I have to take this walk. It will be good for me. There is much for me to see, much to do, much to feel and much to learn. It will be a long walk, long as life exists; many years I suppose. And along the way I will stop many times and experience many things. I will make many friends, enemies, I will have successes and failures, and hopefully, I will learn something from it all. I may settle in one of those places, I may find love, or love may find me. I will live, I will love, and I will learn. Then I will die and my walk will be over. But I have to take that walk. I have to go. I have to go now and there is no turning back.

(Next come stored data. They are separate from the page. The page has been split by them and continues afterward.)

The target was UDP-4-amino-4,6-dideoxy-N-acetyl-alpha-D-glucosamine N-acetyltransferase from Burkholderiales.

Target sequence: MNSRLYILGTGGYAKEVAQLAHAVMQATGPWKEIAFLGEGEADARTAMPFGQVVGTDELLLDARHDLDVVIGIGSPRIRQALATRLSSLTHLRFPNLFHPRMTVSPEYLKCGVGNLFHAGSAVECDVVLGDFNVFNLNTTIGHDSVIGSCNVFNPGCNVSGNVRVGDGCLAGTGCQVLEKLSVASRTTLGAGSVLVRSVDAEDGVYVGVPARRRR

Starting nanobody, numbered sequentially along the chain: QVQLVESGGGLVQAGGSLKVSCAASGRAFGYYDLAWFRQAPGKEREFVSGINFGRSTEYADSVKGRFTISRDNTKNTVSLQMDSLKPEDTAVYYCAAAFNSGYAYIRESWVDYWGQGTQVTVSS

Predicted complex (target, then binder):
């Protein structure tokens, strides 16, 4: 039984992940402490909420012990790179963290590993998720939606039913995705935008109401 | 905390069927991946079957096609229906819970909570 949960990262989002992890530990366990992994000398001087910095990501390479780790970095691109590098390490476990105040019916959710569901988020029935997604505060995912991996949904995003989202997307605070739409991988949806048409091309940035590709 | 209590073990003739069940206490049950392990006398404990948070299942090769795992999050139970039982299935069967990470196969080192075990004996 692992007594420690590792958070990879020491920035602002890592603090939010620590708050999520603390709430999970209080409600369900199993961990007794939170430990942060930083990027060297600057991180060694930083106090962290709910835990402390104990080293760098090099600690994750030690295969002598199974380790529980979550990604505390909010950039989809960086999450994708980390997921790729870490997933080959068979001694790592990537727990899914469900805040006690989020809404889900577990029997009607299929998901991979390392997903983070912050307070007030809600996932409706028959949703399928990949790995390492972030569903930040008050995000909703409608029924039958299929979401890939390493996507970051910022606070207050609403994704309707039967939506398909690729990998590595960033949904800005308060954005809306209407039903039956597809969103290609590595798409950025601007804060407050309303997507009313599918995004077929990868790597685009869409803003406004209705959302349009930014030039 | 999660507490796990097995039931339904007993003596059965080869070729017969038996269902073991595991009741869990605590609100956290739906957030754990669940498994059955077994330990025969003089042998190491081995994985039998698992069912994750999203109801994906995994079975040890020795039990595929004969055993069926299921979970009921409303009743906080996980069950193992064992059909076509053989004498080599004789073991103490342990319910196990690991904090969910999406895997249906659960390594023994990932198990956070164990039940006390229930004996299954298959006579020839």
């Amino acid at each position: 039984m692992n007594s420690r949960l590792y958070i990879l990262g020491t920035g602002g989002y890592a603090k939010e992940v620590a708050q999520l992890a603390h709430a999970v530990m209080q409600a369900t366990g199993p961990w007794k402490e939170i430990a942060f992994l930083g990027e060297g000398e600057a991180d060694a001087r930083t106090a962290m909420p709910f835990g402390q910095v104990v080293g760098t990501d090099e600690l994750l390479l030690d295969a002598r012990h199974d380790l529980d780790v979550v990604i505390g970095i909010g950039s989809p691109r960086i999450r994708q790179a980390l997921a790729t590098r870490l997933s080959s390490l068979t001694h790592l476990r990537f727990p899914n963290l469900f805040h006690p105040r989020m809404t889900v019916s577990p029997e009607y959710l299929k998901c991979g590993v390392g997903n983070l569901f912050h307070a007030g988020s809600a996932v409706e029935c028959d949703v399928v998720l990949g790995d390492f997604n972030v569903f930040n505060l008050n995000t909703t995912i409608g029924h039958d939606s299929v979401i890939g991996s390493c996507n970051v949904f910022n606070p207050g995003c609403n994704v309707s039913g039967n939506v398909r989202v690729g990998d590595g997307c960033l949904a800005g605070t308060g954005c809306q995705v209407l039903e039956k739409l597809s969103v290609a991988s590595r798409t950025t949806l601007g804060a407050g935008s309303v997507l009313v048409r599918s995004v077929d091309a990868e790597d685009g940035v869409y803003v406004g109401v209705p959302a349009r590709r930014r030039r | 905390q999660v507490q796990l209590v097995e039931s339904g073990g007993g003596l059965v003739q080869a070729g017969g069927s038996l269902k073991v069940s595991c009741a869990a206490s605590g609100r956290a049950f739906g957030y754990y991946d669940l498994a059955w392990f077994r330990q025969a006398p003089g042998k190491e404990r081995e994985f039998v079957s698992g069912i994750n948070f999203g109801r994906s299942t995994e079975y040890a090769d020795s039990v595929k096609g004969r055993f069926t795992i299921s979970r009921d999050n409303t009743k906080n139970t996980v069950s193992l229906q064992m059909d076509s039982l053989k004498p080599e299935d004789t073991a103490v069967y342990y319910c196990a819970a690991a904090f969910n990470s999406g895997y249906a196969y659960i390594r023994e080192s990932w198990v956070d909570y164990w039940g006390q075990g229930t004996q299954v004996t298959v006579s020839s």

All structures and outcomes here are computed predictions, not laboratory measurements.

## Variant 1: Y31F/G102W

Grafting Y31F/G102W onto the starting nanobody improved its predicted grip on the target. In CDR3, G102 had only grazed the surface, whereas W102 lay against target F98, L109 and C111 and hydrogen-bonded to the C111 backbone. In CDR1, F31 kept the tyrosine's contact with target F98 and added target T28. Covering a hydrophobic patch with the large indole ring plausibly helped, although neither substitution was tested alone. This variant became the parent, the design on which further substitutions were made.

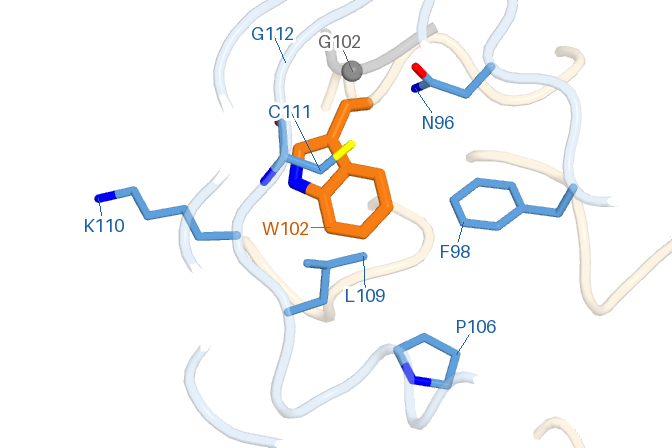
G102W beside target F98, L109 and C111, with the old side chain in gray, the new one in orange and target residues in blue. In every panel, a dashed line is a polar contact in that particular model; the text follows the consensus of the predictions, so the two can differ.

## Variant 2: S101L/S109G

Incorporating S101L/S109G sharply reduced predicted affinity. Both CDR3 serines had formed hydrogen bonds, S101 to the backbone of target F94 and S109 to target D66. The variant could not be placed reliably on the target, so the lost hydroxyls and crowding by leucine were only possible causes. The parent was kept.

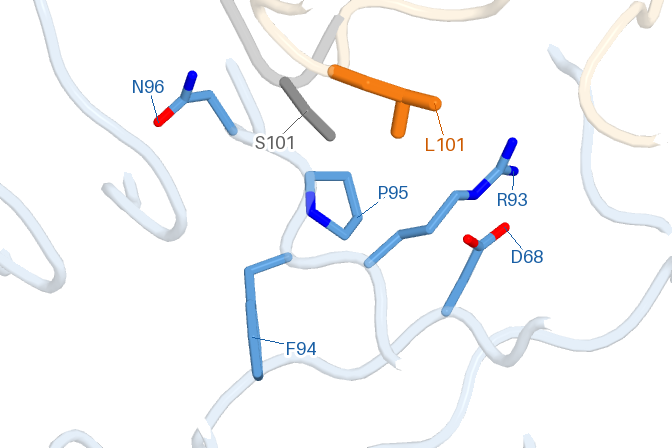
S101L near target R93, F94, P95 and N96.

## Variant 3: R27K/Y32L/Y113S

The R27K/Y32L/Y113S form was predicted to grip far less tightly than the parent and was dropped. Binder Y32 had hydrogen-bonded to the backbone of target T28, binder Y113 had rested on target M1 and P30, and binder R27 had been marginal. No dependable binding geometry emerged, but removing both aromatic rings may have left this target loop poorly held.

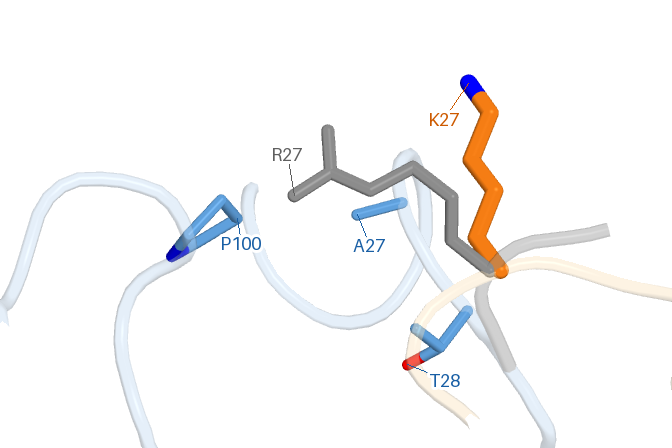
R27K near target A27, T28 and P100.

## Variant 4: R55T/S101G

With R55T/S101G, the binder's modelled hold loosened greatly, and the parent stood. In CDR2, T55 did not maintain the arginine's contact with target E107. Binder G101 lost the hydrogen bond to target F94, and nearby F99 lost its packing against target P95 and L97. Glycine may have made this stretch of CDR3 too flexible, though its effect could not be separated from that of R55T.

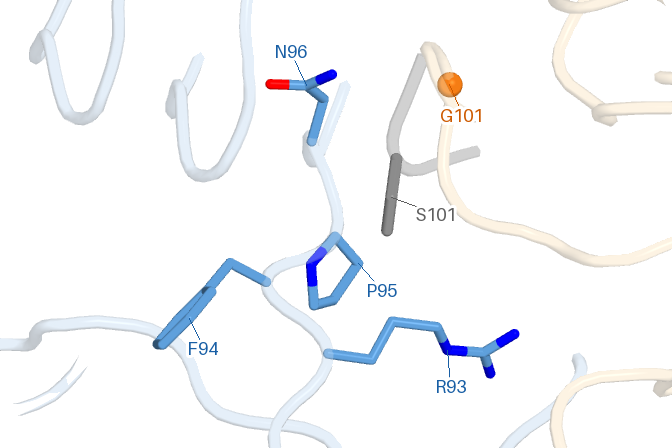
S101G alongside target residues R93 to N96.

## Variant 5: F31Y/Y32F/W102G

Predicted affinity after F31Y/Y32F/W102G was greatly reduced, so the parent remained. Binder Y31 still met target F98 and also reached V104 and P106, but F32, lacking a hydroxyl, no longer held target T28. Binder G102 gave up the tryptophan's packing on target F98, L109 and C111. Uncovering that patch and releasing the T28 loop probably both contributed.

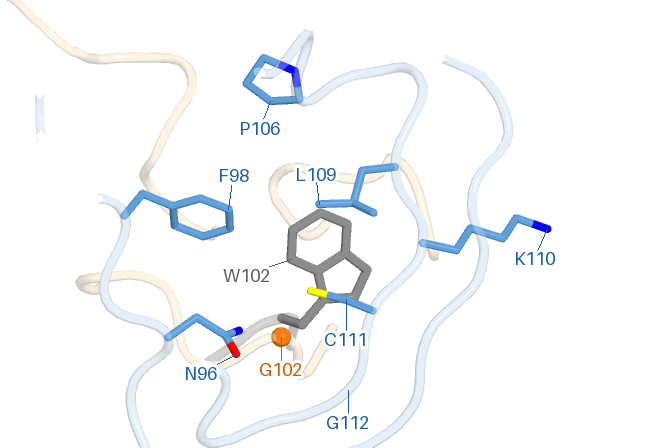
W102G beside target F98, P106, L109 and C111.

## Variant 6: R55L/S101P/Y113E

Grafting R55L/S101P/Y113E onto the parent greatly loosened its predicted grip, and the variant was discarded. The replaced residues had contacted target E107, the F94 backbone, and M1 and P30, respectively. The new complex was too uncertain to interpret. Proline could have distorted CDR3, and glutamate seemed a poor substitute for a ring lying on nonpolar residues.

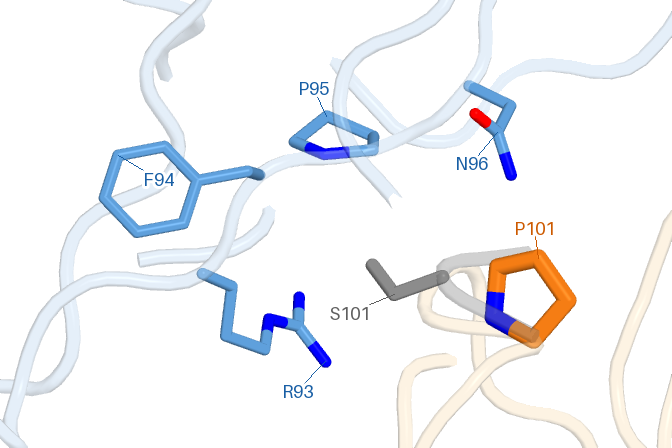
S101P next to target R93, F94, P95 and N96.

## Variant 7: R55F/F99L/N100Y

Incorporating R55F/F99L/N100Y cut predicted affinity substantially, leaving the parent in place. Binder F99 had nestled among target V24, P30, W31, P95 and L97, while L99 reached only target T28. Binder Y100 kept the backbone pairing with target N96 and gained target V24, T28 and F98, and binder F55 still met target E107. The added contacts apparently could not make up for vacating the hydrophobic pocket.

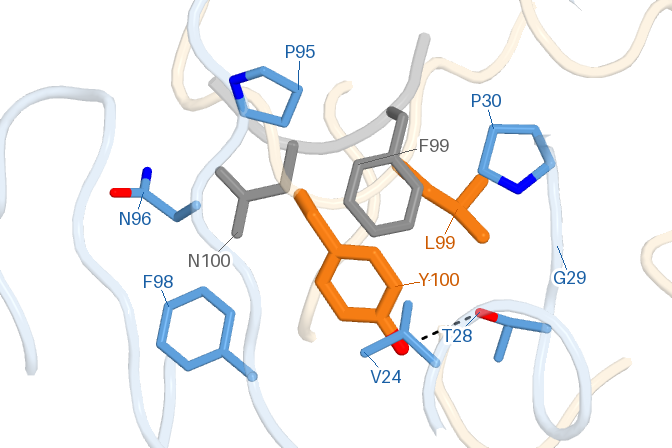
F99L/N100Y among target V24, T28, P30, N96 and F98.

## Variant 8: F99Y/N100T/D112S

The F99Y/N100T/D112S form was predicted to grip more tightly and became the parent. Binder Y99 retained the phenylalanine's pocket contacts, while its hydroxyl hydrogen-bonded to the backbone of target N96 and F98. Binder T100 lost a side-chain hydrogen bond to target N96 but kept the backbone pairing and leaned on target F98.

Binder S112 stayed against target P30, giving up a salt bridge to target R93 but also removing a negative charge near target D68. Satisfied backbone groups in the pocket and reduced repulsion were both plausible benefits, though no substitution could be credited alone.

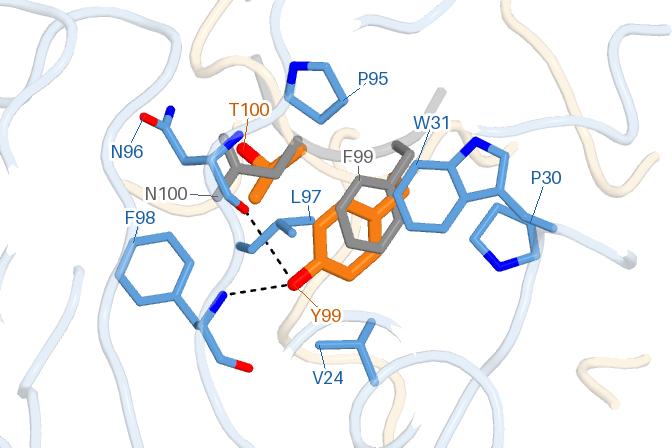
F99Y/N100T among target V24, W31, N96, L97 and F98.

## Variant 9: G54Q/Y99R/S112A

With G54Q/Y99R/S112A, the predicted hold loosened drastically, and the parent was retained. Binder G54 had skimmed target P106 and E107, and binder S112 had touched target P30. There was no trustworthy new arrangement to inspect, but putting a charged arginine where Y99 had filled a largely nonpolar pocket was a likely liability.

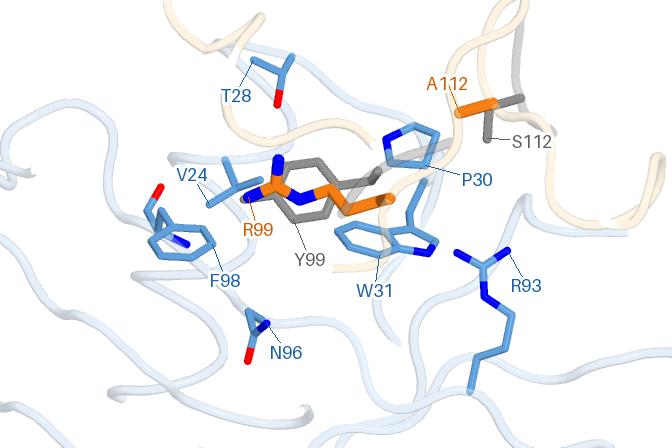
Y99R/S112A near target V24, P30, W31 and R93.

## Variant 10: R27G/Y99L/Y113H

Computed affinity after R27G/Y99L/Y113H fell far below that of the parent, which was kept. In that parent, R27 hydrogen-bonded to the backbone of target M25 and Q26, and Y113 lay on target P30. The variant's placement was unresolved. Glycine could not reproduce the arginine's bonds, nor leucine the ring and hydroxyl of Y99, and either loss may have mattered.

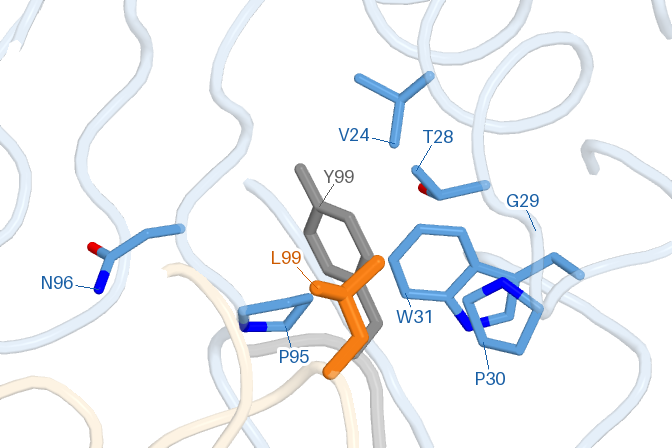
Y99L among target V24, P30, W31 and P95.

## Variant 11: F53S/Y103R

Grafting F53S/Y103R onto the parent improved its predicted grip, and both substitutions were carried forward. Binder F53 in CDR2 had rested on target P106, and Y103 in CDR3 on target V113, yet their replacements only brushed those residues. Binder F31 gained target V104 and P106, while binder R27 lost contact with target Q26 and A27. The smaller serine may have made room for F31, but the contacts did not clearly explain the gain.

As a child I hope you have the love that all children deserve. I hope you have a set of parents who want you, who planned you, and who prepared for you. This is what I hope for the first part of your journey. I hope they spend some time with you and teach you about the world you will experience on your on one day. I hope they set a good example for you and show you the way to live. I hope they stand behind you at school plays and I hope they cheer you in the games that you are in and the races that you run. May you have parents that are willing to sacrifice to give you a better life then they have. May the generations of your family become stronger as they pass from father to son .
I'm out here now. It feels kind of funny. I know there is me and I know there is something else, many parts of something else, but I'm not sure what they are. I know that when I yell I get something but I am not sure what it is. I have no control over what I do and control is what I crave most of all. I want to walk. I want to run. I want to go around the corner on my own so I can see what is there.
Before long you will have the control over your body that you want. But to have control over what others think and do will never come, although you will try. Learn to control what you do. Learn to decide what you want early in life and then set out to get it and don't stop until you do.
Many years have gone by. I am out of my childhood now. I am an adult and I miss those early years. Your hopes that I would have a set of loving parents did not come to pass. I spent a lot of time alone. I spent time alone when I really needed someone to be with me. I needed attention and there was no one for hours on end that could provide me with it. That was my childhood, lonely. I had to entertain myself. I had a television set. I had a BB gun. Now and then I had a friend who came over to play. But I wanted my mom and dad like the other kids. I wanted someone to cheer me at school plays. I wanted someone to wish me luck when I played baseball, when I ran my races. I can now see why you wanted me to have loving parents; why it was the first hope you wished for me. And I thank you for wishing it on my behalf. It is too bad that the innocent have to suffer so much. Little children need emotional support. I still feel alone. I feel that way and I have no reason to. I am an adult, I can take care of myself. I have the means to get out and find companionship. I can go out and play anytime I want to. So why do I feel so alone sometimes? I feel alone because I am still holding on to my lonely past. I am just feeling sorry for myself. That's a bad thing.
You are feeling sorry for yourself. Just do it for a moment, though. The world is a cold and unforgiving place. This walk through life that you set out on is not going to be all good. You are going to experience plenty of loneliness at times. But how will you know the joy of companionship if you do not first experience the emptiness of being without it? Your childhood is behind you. You will never experience that part of your life again. You can put your loneliness behind you, also. Get involved.
I have a wife now, a good job, a home, and children. I love my wife dearly. I am no longer alone, but better than that, I am with someone I love and who loves me back. We have out differences and there are still some things we don't know about each other. It's been ten years now and we are still finding new things. I like it that way, and she does too. The sparks fly now more than they ever did. This is what I always wanted. She is beautiful. I would give my life for her. We are happy together. There is so much that two people can do when they become one. And I have learned to be patient, to be content. For the first time in my life I am very happy. For the first time in my life I feel loved. This lady who is my wife loves me enough to devote her life to me; who could ask for more? Of all life's experiences, this has got to be the ultimate.
I am glad that you are so happy. Now you have the chance to give the kind of childhood you once longed for to your children. You have the chance to cheer them at their plays, root for them at their games, and be there at the races they run. You can be the companion to them that you never had. You can be a devoted husband, too. Enjoy the time you have with your family.
I thought that walk would be longer than it was. I guess it is over now. I got the chance to be a companion. I did all for my children that I had wished had been done for me. I was faithful to my wife, and I loved her, and I let her know that. I think my children are going to be all right. They are a little stronger than I was and they have more going for them earlier on than I did. They are happier than I was when I was their ages, that's for sure. But I am as happy as they are now. You see, the only way I could get over my loneliness was to give my family the love that I thought I deserved when I needed love but didn't have it. And I told them that. It was nice to have made a difference in the lives of those who were a part of me. It was a nice walk. There was much to see, much to do, much to feel and much to learn. It was a short walk; life does not last very long. Just a few moments we call years. I stopped and made friends and enemies. I had successes and failures, and I learned something from it all. I settled in one of those places, found love and was found by love. I had to take that walk and now it is over. I have to go. I have to go now and there is no turning back.